ESM’s offer great promise in understanding the Earth’s climate but they are computationally expensive—i.e., they require a great deal of computation time and energy, and they require a tremendous amount of storage for the massive quantity of data they generate.
To address this problem, the prize-winning team presented the design and implementation of an exascale climate emulator for addressing the escalating computational and storage requirements of high-resolution Earth System Model simulations. In computing, emulators allow for a dynamic interplay between different computers—with one computer system (called the host) behaving like another computer system (the guest). The growing use of emulators in climate modeling has become more common as emulators can combine and enhance efficient algorithms to handle large datasets, as well as the distribution of computations across multiple processors.
Climate emulators have come to play a pivotal role in alleviating the computational burden and storage requirements associated with climate modeling and simulations. Because the resolution of a climate model is impacted by the trade-off between the computational costs and the representation of the climate system, improving both computational and data storage challenges in a high-performance computer allows for more advanced climate modeling capabilities.
The ACM Gordon Bell Prize for Climate Modelling winning team contends their emulator could save several petabytes of computing storage space. By way of comparison, one petabyte is equal to the storage capacity of approximately 170 top-end servers.
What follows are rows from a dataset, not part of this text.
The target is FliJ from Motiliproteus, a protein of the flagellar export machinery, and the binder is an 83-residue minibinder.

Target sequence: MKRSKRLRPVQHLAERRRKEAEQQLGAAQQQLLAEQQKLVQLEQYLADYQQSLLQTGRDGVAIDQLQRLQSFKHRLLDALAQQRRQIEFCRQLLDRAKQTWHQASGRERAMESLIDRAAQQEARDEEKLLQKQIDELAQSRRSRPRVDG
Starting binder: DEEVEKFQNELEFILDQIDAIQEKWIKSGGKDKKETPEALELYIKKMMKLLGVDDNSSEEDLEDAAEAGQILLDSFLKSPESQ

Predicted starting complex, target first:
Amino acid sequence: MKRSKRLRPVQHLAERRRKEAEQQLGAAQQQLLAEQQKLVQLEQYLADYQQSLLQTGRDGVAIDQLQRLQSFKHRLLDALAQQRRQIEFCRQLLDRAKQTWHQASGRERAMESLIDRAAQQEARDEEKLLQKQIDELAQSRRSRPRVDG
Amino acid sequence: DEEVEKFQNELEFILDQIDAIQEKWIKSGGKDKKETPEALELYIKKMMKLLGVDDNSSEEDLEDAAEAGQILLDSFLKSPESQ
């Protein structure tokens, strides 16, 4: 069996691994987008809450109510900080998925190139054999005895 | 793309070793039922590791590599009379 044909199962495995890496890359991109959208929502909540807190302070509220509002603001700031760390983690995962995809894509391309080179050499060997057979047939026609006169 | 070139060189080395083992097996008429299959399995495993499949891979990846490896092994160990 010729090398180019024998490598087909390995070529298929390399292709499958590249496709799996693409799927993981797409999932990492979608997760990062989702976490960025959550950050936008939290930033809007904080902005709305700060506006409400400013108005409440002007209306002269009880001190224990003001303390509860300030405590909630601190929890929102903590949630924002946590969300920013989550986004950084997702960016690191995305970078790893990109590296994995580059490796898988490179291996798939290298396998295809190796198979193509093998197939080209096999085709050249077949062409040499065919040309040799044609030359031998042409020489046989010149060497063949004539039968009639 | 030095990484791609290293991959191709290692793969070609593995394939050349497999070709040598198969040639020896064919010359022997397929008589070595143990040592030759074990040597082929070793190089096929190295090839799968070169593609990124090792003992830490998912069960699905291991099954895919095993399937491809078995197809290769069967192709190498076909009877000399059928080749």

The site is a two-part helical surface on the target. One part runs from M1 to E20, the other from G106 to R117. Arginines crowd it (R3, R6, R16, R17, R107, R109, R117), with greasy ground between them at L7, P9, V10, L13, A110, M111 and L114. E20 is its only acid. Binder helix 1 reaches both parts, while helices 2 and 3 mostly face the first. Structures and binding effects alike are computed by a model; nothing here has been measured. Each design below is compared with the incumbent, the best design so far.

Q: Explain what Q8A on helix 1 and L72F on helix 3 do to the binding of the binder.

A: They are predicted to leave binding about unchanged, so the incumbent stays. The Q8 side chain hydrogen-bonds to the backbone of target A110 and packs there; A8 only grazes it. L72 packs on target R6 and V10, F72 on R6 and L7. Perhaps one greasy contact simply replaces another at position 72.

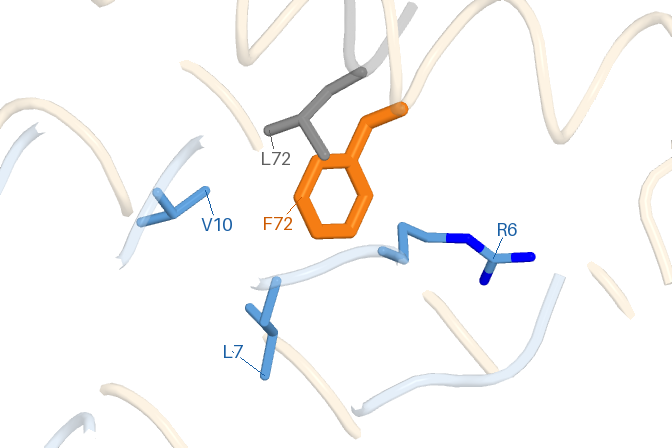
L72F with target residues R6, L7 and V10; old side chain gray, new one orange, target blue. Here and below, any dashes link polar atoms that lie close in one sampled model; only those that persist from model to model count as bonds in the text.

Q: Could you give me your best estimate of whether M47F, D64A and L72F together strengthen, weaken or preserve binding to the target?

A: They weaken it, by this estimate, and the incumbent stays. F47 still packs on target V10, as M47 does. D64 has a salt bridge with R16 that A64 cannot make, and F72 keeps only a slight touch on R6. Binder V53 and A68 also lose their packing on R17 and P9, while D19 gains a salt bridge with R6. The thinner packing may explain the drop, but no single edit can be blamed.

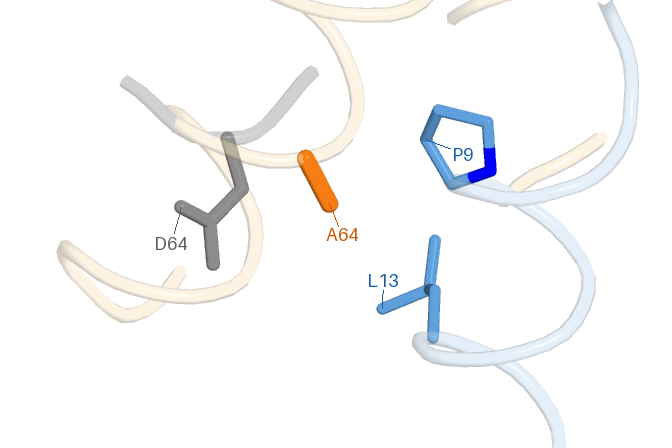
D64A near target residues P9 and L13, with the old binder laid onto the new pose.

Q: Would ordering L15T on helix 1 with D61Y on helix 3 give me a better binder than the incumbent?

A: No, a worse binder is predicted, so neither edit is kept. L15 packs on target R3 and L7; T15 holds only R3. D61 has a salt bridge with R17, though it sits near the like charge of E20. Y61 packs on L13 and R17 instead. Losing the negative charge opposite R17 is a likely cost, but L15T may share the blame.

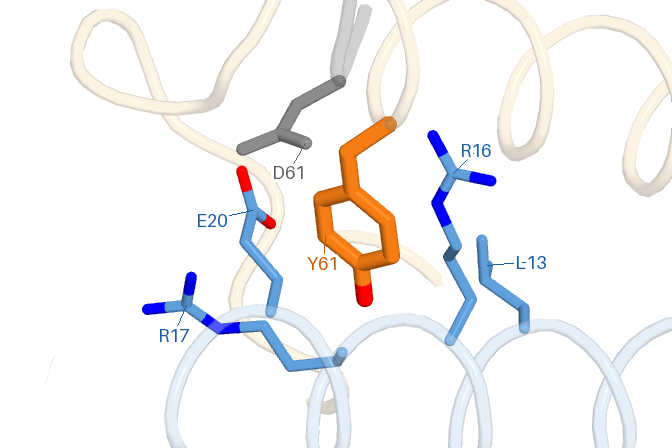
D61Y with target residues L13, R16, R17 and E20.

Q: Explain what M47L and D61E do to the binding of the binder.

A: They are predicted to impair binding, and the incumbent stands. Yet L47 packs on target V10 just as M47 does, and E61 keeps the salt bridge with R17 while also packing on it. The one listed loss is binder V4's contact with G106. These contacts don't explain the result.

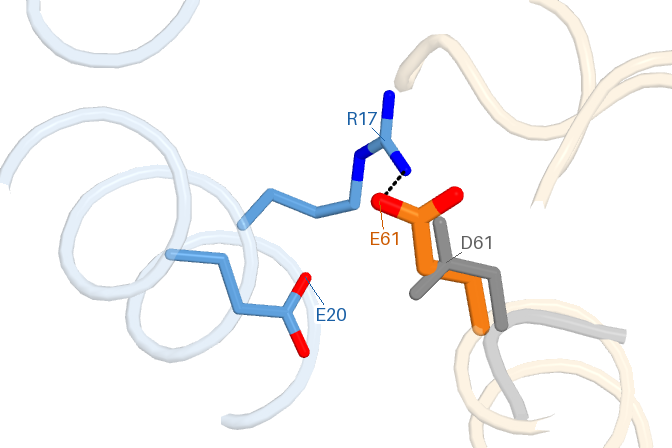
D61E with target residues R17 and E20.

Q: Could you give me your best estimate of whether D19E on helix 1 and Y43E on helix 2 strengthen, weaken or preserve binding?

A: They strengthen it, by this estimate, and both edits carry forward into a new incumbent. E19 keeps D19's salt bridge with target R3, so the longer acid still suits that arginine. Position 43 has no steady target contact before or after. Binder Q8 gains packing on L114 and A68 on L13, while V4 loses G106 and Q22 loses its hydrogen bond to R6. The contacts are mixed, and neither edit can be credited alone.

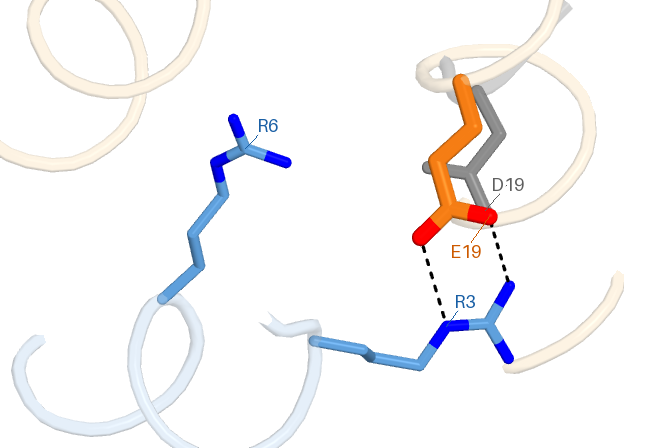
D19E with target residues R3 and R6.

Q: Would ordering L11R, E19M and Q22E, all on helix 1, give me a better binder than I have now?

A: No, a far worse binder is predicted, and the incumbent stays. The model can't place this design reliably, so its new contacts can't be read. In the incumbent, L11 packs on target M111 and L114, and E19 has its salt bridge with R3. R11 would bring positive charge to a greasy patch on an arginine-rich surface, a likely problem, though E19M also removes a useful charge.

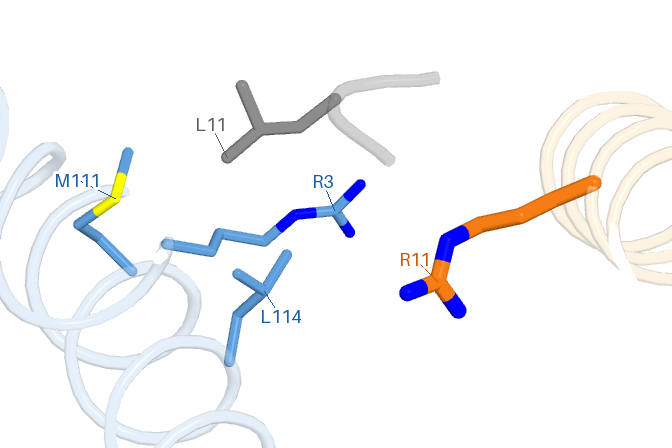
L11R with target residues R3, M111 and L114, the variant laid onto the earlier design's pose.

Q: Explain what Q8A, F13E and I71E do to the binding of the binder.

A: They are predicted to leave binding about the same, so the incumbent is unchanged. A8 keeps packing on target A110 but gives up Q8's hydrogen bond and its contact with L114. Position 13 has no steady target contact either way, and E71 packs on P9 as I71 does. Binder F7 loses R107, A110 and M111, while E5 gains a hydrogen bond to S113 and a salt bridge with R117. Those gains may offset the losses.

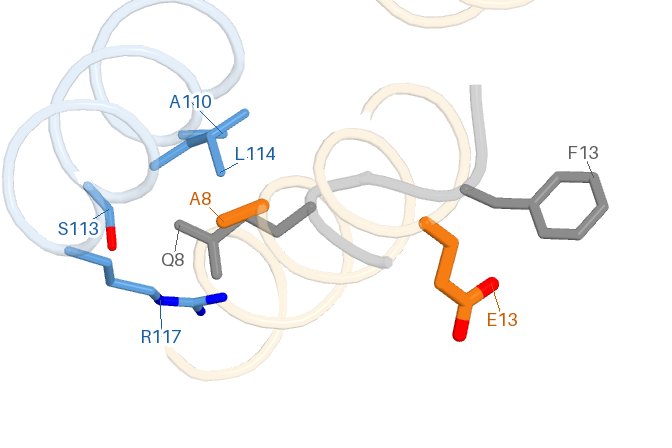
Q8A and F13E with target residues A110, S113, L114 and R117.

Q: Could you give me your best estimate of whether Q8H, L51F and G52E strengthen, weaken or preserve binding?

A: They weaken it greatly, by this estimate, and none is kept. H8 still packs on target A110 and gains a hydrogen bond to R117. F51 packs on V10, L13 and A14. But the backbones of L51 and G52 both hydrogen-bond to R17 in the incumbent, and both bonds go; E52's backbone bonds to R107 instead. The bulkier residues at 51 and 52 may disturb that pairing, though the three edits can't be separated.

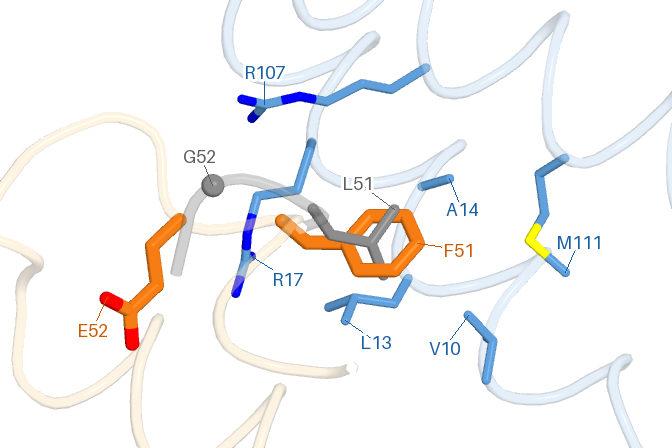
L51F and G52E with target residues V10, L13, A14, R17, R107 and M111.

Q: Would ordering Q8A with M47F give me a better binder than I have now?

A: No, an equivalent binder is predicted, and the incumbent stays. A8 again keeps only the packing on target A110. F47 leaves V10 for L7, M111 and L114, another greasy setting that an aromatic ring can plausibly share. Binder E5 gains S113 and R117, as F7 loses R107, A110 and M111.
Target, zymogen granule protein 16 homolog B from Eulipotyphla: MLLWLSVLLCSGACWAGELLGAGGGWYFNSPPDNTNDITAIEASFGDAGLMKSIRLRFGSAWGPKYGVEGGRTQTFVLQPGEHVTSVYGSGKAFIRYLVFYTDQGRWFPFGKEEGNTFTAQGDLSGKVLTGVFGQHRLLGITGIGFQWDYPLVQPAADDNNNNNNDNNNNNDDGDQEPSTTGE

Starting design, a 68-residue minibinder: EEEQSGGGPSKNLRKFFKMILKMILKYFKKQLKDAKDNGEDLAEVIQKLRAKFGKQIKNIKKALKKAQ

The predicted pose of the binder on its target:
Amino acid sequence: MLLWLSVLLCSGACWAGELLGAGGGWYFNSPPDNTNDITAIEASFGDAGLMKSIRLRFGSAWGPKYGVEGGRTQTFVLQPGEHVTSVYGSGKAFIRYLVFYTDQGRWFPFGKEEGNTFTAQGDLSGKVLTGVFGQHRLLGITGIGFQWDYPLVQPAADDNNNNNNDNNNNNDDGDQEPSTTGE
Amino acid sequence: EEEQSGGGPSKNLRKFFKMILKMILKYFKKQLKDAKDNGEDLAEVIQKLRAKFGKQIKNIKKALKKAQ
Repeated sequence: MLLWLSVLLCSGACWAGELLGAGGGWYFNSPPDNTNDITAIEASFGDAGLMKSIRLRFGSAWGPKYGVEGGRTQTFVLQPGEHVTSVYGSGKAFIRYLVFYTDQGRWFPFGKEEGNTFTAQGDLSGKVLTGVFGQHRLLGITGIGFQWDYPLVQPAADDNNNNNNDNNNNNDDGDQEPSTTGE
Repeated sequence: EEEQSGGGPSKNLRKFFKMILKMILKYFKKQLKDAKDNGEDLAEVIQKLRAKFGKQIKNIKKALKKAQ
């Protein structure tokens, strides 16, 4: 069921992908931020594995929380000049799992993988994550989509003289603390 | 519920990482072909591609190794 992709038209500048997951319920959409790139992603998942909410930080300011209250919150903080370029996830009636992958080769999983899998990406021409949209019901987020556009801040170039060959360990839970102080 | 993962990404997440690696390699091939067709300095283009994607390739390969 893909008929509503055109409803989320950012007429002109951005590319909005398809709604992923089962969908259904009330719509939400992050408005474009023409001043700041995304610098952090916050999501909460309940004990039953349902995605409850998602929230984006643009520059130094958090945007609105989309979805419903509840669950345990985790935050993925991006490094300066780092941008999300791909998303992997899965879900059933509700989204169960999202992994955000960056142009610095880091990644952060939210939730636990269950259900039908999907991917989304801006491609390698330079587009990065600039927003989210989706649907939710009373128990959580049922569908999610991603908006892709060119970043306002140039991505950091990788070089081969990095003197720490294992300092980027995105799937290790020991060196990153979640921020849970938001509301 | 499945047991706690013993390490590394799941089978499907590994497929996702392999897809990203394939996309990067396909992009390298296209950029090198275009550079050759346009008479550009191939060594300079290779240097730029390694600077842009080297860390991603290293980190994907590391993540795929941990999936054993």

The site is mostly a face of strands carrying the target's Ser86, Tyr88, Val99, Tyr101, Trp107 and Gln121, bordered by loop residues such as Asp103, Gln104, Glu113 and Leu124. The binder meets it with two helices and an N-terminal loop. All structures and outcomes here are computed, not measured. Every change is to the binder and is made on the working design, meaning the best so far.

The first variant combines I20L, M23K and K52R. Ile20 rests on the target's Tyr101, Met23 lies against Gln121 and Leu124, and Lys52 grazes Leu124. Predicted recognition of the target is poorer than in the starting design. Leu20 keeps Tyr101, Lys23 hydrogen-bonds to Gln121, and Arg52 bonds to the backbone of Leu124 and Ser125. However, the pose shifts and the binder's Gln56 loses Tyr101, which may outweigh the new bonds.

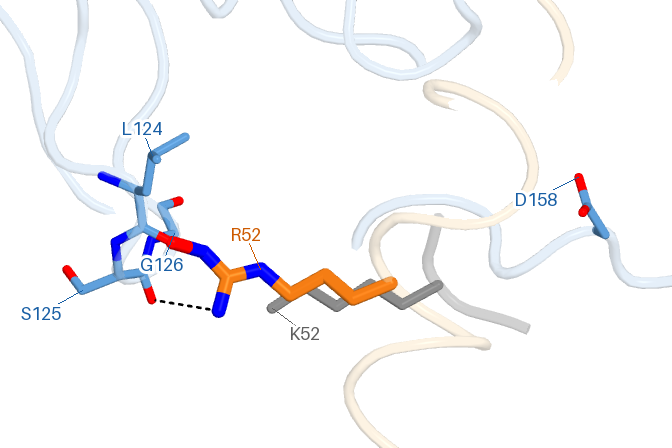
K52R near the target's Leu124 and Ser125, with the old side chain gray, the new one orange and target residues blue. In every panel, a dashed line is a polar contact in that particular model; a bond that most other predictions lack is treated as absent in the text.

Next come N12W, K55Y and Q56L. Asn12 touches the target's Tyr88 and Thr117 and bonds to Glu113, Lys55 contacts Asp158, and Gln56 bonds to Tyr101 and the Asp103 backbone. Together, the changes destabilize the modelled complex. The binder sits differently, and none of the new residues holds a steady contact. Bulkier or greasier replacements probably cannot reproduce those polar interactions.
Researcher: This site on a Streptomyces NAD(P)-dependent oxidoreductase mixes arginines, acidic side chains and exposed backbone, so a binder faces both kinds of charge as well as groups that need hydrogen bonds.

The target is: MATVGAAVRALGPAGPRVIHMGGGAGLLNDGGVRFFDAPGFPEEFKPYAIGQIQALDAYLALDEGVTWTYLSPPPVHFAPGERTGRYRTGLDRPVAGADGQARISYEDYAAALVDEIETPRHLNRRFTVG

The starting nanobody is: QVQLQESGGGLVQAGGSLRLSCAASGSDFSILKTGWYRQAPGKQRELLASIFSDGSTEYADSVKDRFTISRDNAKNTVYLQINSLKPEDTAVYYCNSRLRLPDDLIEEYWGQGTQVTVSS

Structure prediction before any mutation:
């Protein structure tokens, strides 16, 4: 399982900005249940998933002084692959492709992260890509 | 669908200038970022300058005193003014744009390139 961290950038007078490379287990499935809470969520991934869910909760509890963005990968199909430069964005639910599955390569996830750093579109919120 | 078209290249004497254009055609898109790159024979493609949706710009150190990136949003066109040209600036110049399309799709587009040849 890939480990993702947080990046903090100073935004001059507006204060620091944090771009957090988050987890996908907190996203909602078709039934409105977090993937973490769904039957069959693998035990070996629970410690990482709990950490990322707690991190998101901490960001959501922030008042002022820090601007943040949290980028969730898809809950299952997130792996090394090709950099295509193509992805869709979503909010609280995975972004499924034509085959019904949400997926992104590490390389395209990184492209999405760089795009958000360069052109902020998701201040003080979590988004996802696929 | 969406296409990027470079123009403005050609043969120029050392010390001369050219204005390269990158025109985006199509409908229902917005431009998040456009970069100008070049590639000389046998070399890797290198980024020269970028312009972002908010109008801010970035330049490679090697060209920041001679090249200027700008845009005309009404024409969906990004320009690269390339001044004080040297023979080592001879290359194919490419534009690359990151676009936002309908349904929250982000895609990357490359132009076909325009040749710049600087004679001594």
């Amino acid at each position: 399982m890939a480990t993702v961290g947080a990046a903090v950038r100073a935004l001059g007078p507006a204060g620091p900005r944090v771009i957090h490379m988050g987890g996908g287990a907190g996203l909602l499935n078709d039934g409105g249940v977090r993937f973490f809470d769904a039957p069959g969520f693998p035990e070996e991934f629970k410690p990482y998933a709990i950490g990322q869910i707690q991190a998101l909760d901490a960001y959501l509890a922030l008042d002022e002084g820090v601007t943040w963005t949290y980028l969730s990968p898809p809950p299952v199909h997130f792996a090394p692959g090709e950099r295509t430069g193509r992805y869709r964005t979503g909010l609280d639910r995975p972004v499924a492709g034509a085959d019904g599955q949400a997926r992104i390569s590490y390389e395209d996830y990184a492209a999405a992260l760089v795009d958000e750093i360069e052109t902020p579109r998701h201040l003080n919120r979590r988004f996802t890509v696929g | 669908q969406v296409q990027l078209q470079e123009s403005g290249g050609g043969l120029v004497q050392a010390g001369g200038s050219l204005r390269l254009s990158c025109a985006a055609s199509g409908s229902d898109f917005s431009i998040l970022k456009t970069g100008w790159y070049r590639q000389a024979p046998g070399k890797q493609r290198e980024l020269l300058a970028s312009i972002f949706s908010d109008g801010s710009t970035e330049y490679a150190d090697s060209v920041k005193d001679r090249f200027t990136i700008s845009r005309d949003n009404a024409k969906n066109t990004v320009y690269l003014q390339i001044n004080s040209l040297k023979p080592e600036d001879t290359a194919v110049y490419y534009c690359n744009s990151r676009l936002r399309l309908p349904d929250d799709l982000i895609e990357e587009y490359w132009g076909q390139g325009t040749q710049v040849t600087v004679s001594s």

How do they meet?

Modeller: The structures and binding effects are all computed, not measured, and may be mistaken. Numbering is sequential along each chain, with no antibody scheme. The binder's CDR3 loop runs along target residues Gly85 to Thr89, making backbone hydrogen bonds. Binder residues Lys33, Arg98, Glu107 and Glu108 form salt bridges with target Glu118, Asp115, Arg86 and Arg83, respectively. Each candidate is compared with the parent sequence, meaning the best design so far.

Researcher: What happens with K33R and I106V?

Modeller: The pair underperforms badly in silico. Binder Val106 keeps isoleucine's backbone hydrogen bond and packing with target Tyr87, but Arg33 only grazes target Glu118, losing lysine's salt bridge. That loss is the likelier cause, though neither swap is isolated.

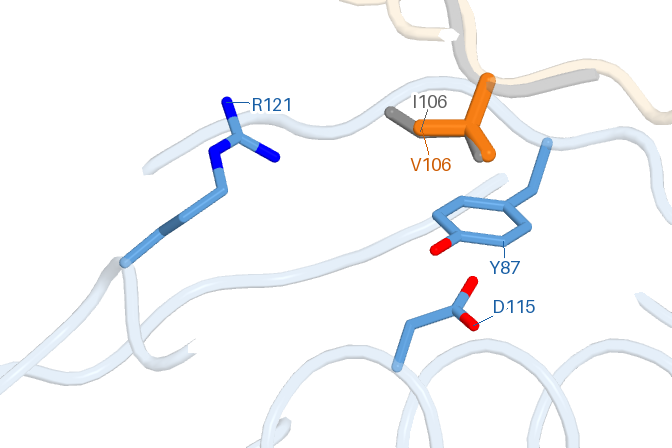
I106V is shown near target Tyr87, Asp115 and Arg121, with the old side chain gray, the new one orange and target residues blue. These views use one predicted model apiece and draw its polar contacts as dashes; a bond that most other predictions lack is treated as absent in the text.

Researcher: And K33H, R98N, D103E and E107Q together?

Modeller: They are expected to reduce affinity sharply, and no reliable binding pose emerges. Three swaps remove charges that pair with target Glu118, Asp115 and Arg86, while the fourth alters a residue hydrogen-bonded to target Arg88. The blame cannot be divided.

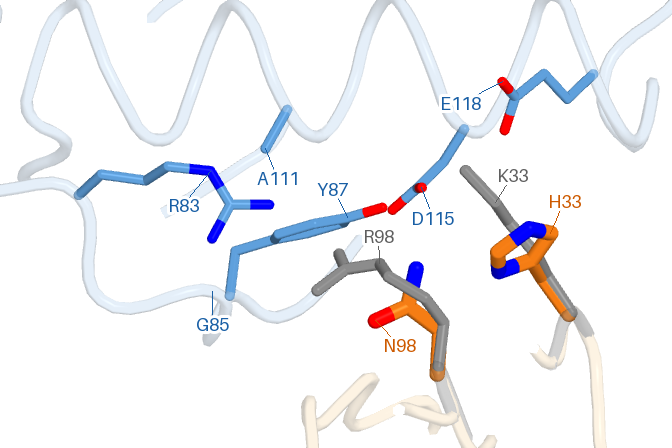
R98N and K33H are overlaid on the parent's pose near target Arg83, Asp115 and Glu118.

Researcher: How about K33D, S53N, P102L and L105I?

The team’s ultra-high resolution model of the earth’s climate included 54,486,360 spatial locations around the globe, as well as 318 billion hourly and 31 billion daily observations.
The team achieved its results using high performance computing methods called Spherical Harmonic Transform (SHT) and Cholesky factorization. In the introduction to their paper, the Prize-winning team wrote: “We utilize the spherical harmonic transform to stochastically model spatio-temporal variations in climate data. This provides tunable spatio-temporal resolution and significantly improves the fidelity and granularity of climate emulation, achieving an ultra-high spatial resolution of 0.034 ◦ (∼3.5 km) in Space.”
The team ran mixed-precision computations on a PaRSEC dynamic runtime system, running on 9,025 nodes on Frontier, 1,936 nodes on Alps, 1,024 nodes on Leonardo, and 3,072 nodes on Summit, with the hybrid Flop/s rates 0.976 EFlop/s, 0.739 EFlop/s, 0.243 EFlop/s, and 0.375 EFlop/s, respectively.
The team concludes that their exascale climate emulator holds significant potential for the climate community, advancing climate research and policy making. They also maintain that their work holds significant potential in advancing the development of machine learning (ML) and AI-driven methods for forecasting or prediction applications in climate science.